PROVIDED ENTRIES –
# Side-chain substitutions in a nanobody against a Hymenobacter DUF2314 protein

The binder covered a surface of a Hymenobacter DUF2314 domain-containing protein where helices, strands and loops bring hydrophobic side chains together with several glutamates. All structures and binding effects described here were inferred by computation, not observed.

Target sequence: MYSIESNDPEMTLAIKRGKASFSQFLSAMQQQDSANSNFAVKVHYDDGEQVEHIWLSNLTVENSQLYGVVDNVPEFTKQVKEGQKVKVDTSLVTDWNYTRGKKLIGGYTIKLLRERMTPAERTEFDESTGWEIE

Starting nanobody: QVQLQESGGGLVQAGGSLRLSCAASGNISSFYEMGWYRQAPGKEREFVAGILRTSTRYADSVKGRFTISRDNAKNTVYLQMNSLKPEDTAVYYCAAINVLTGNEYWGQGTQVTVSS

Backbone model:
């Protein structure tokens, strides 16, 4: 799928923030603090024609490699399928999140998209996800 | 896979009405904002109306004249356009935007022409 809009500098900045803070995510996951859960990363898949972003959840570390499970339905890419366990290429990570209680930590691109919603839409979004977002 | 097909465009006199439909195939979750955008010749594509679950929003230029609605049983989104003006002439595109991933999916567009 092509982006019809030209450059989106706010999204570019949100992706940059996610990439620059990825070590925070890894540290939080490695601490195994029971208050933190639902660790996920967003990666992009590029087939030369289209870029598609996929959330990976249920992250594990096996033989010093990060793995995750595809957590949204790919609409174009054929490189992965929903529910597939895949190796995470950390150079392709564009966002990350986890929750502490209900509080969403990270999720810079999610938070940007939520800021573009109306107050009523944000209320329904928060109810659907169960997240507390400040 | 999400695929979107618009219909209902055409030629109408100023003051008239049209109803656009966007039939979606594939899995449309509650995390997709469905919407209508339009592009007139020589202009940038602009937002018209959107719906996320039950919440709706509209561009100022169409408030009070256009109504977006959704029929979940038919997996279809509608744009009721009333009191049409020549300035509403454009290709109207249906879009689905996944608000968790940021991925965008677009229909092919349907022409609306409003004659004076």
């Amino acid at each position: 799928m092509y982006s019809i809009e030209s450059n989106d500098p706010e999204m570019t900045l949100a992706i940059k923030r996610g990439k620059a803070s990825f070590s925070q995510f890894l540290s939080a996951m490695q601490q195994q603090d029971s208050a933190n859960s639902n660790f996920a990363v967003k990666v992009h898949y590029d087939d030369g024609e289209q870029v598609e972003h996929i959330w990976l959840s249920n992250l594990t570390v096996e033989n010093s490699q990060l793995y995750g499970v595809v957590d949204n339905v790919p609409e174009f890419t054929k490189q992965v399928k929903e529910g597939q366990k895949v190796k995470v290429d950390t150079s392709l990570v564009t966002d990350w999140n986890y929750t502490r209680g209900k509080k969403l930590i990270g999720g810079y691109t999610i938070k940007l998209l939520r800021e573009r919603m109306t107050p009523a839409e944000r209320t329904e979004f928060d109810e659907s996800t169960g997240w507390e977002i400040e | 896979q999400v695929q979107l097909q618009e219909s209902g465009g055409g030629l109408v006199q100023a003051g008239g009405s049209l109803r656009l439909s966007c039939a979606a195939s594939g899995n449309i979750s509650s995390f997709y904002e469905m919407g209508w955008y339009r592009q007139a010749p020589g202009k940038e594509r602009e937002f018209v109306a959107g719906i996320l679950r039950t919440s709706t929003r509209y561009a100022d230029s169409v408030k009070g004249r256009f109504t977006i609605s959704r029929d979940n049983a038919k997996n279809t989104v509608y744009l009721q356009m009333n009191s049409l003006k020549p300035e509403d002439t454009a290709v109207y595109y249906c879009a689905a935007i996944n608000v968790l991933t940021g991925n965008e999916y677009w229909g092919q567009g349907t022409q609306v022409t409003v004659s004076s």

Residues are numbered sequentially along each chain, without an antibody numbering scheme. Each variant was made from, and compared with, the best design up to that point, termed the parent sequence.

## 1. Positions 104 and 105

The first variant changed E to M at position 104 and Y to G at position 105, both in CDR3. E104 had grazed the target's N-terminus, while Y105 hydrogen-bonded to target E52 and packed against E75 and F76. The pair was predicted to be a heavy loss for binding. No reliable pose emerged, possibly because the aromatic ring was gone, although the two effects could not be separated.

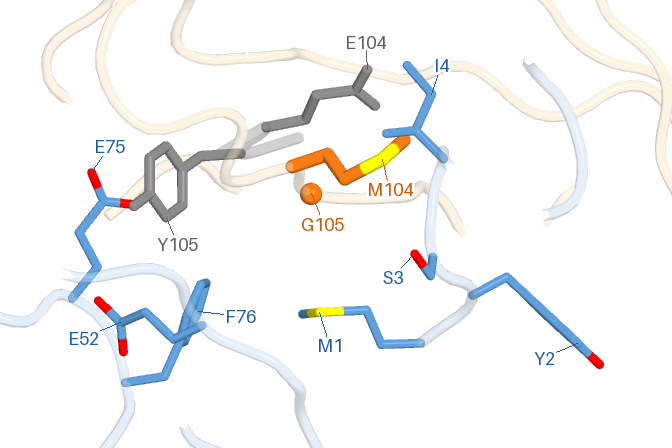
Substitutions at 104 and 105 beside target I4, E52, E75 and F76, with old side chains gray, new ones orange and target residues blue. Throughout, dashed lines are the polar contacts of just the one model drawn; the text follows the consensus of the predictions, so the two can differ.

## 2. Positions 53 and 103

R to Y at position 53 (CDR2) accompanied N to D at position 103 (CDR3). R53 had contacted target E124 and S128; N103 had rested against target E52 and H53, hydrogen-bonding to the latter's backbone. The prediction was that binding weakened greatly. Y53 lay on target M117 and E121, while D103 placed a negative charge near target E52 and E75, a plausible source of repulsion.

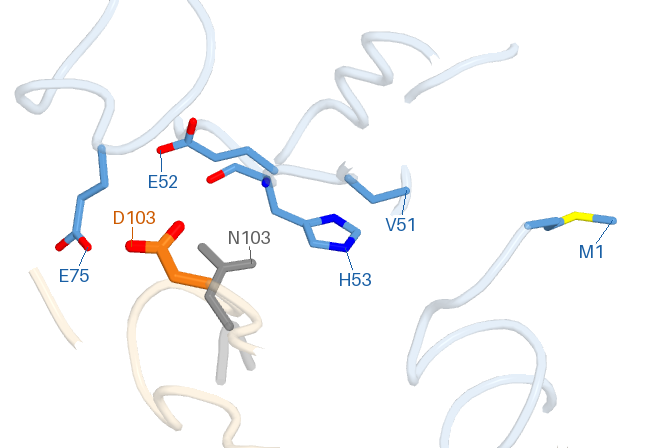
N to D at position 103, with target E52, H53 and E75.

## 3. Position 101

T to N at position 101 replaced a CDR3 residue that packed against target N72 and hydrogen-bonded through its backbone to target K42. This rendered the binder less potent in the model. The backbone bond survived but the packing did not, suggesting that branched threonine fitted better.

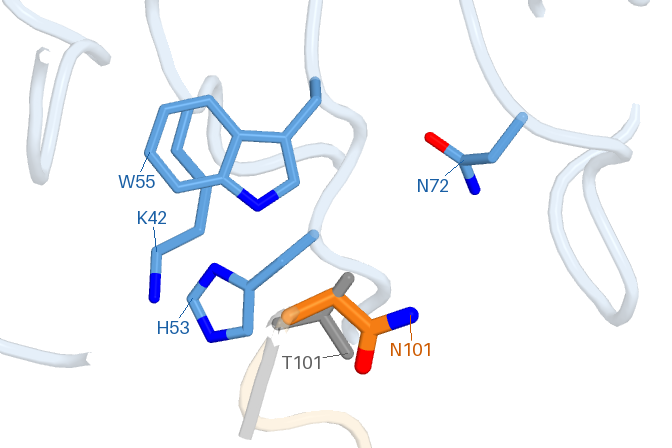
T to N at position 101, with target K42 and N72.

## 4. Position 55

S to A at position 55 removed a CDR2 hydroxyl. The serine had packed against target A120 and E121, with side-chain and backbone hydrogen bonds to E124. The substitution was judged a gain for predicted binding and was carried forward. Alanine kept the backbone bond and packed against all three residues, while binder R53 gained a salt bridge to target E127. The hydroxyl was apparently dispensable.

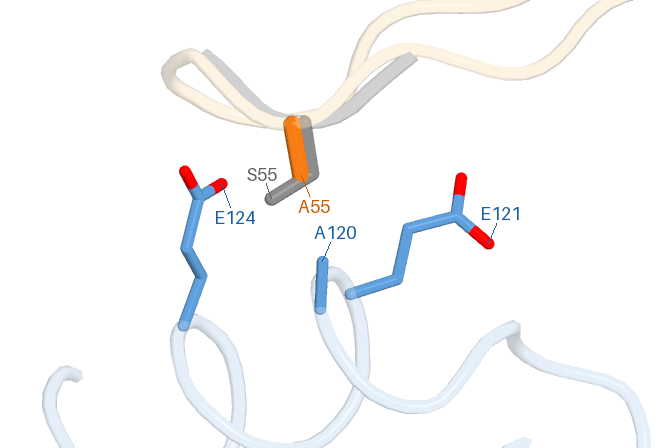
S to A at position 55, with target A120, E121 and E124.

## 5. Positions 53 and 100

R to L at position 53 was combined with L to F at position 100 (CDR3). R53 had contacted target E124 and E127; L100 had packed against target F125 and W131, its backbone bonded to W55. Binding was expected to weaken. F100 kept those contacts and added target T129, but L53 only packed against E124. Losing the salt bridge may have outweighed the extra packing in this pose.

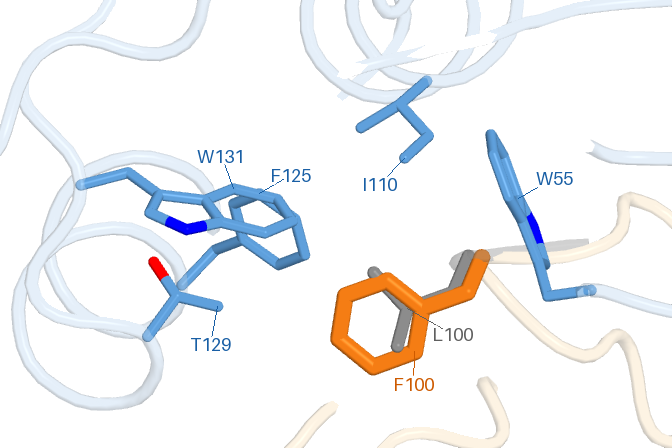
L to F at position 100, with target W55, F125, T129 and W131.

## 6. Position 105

* * *

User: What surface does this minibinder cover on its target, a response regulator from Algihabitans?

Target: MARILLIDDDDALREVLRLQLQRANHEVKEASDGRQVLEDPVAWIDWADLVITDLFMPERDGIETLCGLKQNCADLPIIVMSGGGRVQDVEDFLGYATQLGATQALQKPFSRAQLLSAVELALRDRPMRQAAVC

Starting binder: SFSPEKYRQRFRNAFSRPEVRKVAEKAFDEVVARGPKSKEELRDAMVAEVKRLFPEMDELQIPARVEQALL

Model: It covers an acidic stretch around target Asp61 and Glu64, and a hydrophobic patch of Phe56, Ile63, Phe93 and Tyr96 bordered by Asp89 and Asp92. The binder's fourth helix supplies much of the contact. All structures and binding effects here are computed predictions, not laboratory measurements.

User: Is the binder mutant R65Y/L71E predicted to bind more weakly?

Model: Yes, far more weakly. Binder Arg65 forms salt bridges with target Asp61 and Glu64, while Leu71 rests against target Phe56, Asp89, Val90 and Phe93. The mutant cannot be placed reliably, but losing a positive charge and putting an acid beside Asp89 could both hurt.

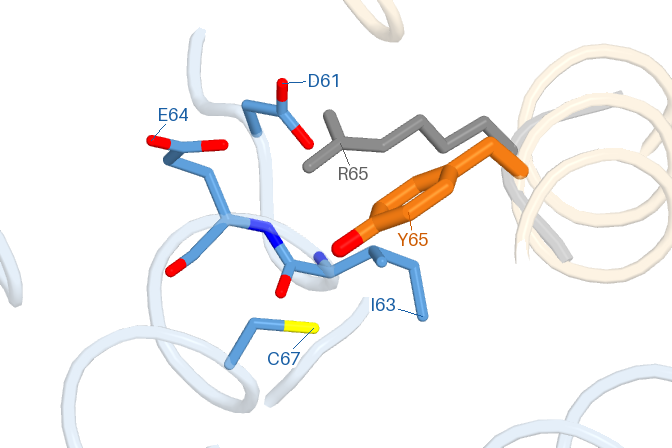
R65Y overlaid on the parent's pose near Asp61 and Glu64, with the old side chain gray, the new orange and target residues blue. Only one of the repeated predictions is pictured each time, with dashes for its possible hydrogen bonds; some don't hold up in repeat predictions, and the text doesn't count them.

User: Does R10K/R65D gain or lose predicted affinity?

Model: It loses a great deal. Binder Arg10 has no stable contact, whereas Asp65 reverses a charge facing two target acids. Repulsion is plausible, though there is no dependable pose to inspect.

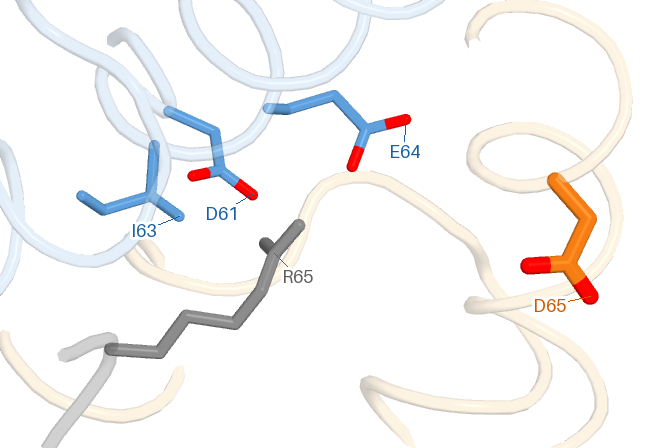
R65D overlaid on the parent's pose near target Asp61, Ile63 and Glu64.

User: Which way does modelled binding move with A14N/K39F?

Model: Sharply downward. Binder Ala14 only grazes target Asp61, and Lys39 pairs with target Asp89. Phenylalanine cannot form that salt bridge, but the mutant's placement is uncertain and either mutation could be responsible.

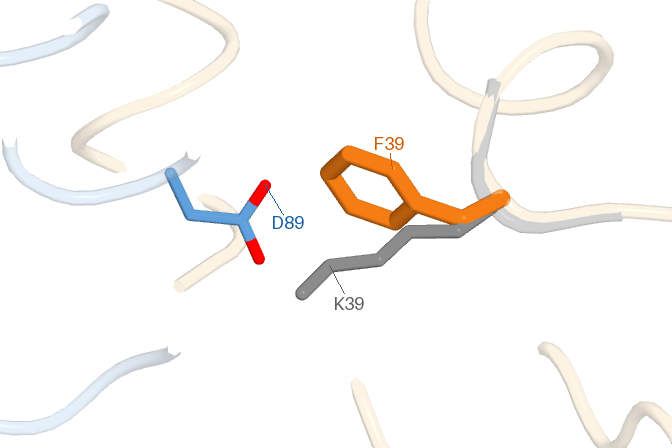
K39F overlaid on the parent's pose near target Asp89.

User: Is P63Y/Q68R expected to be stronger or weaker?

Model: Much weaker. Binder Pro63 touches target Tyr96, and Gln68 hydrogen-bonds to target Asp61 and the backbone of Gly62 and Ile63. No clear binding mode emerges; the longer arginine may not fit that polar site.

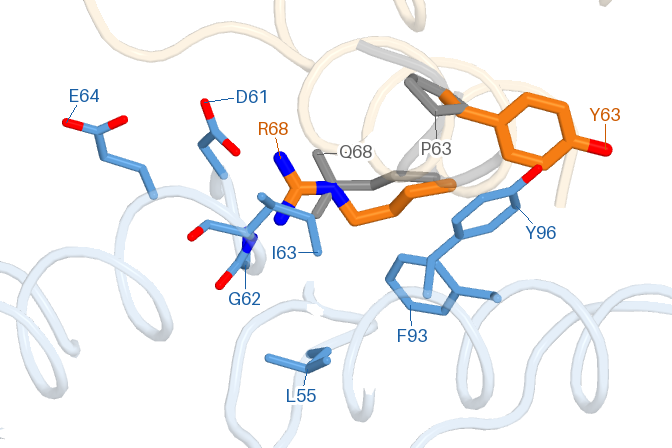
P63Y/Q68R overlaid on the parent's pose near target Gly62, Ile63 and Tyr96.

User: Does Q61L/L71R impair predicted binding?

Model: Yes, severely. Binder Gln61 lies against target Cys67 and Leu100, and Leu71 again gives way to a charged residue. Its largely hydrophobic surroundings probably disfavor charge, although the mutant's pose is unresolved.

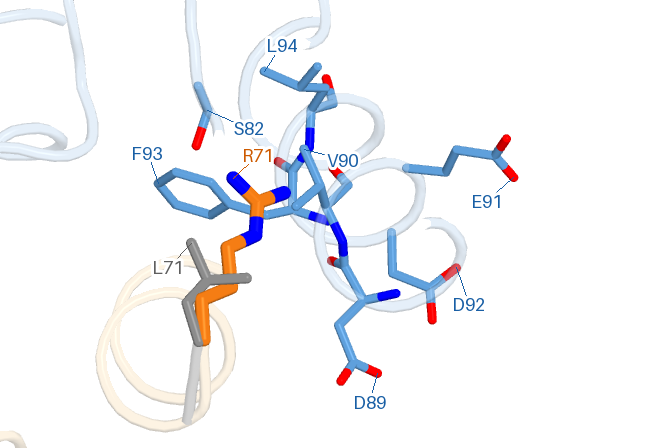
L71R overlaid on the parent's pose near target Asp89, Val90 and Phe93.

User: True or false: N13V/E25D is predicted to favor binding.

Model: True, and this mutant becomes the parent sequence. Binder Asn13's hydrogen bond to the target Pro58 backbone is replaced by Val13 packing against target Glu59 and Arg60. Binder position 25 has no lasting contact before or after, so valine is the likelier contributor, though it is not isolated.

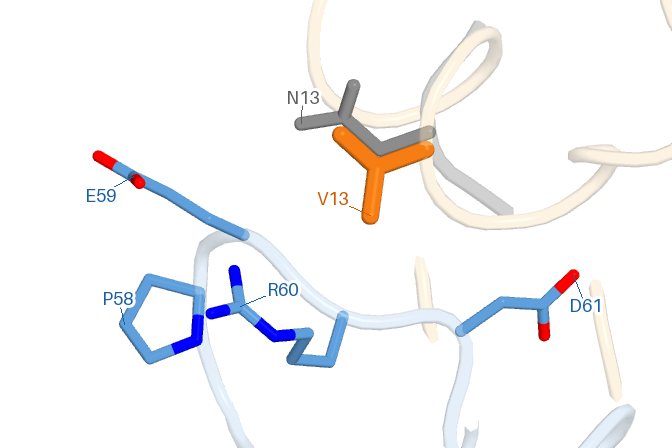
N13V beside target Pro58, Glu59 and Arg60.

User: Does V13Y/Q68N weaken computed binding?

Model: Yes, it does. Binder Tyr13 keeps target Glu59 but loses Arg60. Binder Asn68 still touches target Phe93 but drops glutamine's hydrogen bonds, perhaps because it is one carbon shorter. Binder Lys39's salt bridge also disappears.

GOAL OF THE EXERCISE – Say the number of lines in the material above that contain the word "effects", and nothing else.

ANSWER TO THE EXERCISE – 3